Place-based structural inequalities can have critical implications for the health of vulnerable populations. Historical urban policies, such as redlining, have contributed to current inequalities in exposure to intra-urban heat. However, it is unknown whether these spatial inequalities are associated with disparities in heat-related health outcomes. The aim of this study is to determine the relationships between historical redlining, intra-urban heat conditions, and heat-related emergency department visits using data from eleven Texas cities. At the zip code level, the proportion of historical redlining was determined, and heat exposure was measured using daytime and nighttime land surface temperature (LST). Heat-related inpatient and outpatient rates were calculated based on emergency department visit data that included ten categories of heat-related diseases between 2016 and 2019. Regression or spatial error/lag models revealed significant associations between higher proportions of redlined areas in the neighborhood and higher LST (Coef. = 0.0122, 95% CI = 0.0039 - 0.0205). After adjusting for indicators of social vulnerability, neighborhoods with higher proportions of redlining showed significantly elevated heat-related outpatient visit rate (Coef. = 0.0036, 95% CI = 0.0007-0.0066) and inpatient admission rate (Coef. = 0.0018, 95% CI = 0.0001-0.0035). These results highlight the role of historical discriminatory policies on the disparities of heat-related illness and suggest a need for equity-based urban heat planning and management strategies.

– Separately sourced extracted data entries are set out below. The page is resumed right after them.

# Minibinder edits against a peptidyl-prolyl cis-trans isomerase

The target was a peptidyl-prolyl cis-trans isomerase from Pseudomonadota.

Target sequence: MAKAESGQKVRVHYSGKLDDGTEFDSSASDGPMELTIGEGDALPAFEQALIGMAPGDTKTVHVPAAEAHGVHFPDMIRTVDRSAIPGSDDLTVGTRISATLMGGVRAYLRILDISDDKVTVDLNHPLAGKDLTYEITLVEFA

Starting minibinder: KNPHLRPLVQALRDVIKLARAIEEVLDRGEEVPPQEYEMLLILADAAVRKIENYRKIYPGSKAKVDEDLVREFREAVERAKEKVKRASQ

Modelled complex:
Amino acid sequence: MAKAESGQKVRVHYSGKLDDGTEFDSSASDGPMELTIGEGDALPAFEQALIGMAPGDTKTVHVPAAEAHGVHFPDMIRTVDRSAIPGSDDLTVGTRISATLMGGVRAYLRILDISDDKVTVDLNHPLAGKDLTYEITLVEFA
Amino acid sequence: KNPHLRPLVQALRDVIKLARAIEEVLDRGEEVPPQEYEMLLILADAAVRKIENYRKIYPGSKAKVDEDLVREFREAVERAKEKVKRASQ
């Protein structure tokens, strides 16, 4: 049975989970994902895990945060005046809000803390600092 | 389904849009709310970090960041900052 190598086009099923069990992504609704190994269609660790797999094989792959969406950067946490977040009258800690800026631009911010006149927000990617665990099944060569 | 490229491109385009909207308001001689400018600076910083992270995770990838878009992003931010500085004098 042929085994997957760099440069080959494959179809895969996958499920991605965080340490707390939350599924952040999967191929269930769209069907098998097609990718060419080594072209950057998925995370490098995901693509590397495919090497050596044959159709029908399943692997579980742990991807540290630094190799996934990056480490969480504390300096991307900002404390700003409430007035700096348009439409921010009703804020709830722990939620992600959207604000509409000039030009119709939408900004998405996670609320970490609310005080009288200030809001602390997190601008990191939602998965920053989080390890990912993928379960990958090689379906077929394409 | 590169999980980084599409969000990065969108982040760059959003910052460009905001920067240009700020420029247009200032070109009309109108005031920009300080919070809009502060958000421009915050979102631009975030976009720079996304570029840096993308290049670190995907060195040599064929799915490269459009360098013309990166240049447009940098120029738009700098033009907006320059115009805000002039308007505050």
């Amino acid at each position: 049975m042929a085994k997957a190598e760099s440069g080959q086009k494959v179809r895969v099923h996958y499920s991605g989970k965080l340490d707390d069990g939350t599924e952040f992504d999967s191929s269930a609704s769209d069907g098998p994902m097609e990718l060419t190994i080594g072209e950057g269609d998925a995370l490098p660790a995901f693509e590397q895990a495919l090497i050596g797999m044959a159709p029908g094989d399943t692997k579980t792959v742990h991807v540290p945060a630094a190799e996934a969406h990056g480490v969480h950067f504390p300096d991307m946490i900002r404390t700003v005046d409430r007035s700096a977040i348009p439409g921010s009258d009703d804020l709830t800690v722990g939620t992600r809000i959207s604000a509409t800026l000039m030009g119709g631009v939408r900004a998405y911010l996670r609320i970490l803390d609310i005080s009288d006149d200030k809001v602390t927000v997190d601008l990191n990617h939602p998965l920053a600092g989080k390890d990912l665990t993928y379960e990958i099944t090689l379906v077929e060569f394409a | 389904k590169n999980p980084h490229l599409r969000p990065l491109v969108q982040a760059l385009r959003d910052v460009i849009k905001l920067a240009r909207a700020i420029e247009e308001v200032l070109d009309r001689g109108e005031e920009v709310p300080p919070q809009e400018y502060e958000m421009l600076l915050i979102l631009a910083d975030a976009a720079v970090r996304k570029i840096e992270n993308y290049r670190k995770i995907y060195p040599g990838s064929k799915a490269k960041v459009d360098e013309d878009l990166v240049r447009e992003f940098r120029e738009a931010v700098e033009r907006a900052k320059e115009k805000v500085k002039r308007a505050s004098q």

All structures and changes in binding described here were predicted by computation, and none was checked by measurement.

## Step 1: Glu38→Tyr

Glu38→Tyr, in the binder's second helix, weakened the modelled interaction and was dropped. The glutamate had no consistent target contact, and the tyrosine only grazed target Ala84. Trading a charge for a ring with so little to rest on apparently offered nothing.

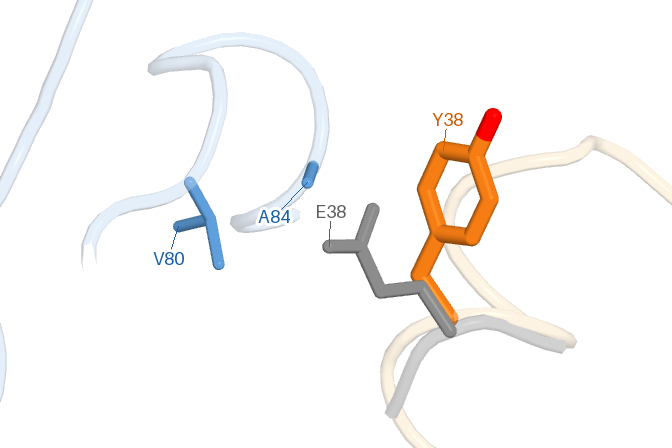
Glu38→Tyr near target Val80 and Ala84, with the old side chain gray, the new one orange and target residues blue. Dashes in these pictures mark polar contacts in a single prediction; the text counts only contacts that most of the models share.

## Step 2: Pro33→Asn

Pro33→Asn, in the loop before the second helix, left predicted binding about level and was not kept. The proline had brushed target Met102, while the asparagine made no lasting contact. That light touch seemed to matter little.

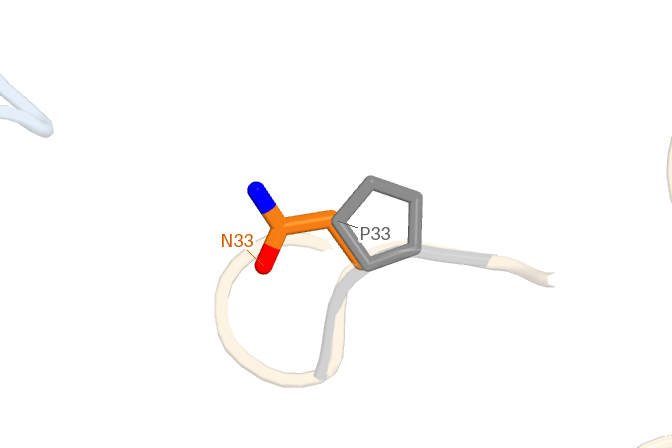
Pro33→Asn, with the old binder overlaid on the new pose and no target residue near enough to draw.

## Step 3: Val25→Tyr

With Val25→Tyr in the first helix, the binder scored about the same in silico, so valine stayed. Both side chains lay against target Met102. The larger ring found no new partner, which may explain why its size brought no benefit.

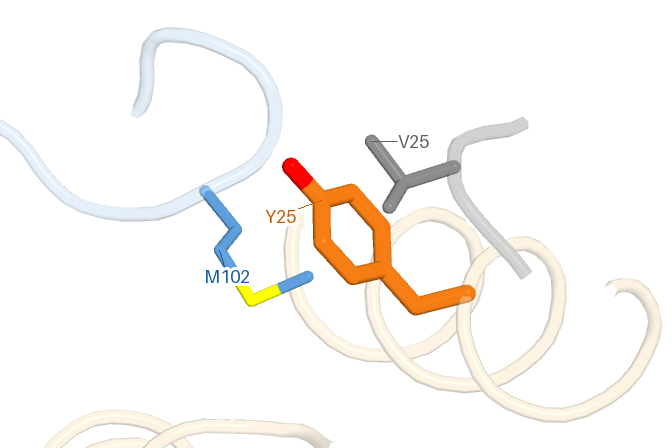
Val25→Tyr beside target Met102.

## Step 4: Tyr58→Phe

基于地点的结构性不平等可能对弱势群体的健康产生重大影响。诸如红线划定等历史城市政策导致了当前城市内部受热不均的不平等现象。然而,这些空间不平等是否与热相关健康结果的差异相关尚不清楚。本研究的目的是利用来自德克萨斯州11个城市的数据,确定历史红线划定、城市内部热状况与热相关急诊就诊之间的关系。在邮政编码层面,确定历史红线划定的比例,并使用白天和夜间陆地表面温度(LST)来测量热暴露。根据2016年至2019年期间包括10类热相关疾病的急诊就诊数据,计算热相关住院和门诊率。回归或空间误差/滞后模型显示,社区中红线划定区域比例较高与较高的陆地表面温度之间存在显著关联(系数 = 0.0122,95%置信区间 = 0.0039 - 0.0205)。在调整了社会脆弱性指标后,红线划定比例较高的社区显示热相关门诊就诊率(系数 = 0.0036,95%置信区间 = 0.0007 - 0.0066)和住院率(系数 = 0.0018,95%置信区间 = 0.0001 - 0.0035)显著升高。这些结果突出了历史歧视性政策在热相关疾病差异方面的作用,并表明需要基于公平的城市热规划和管理策略。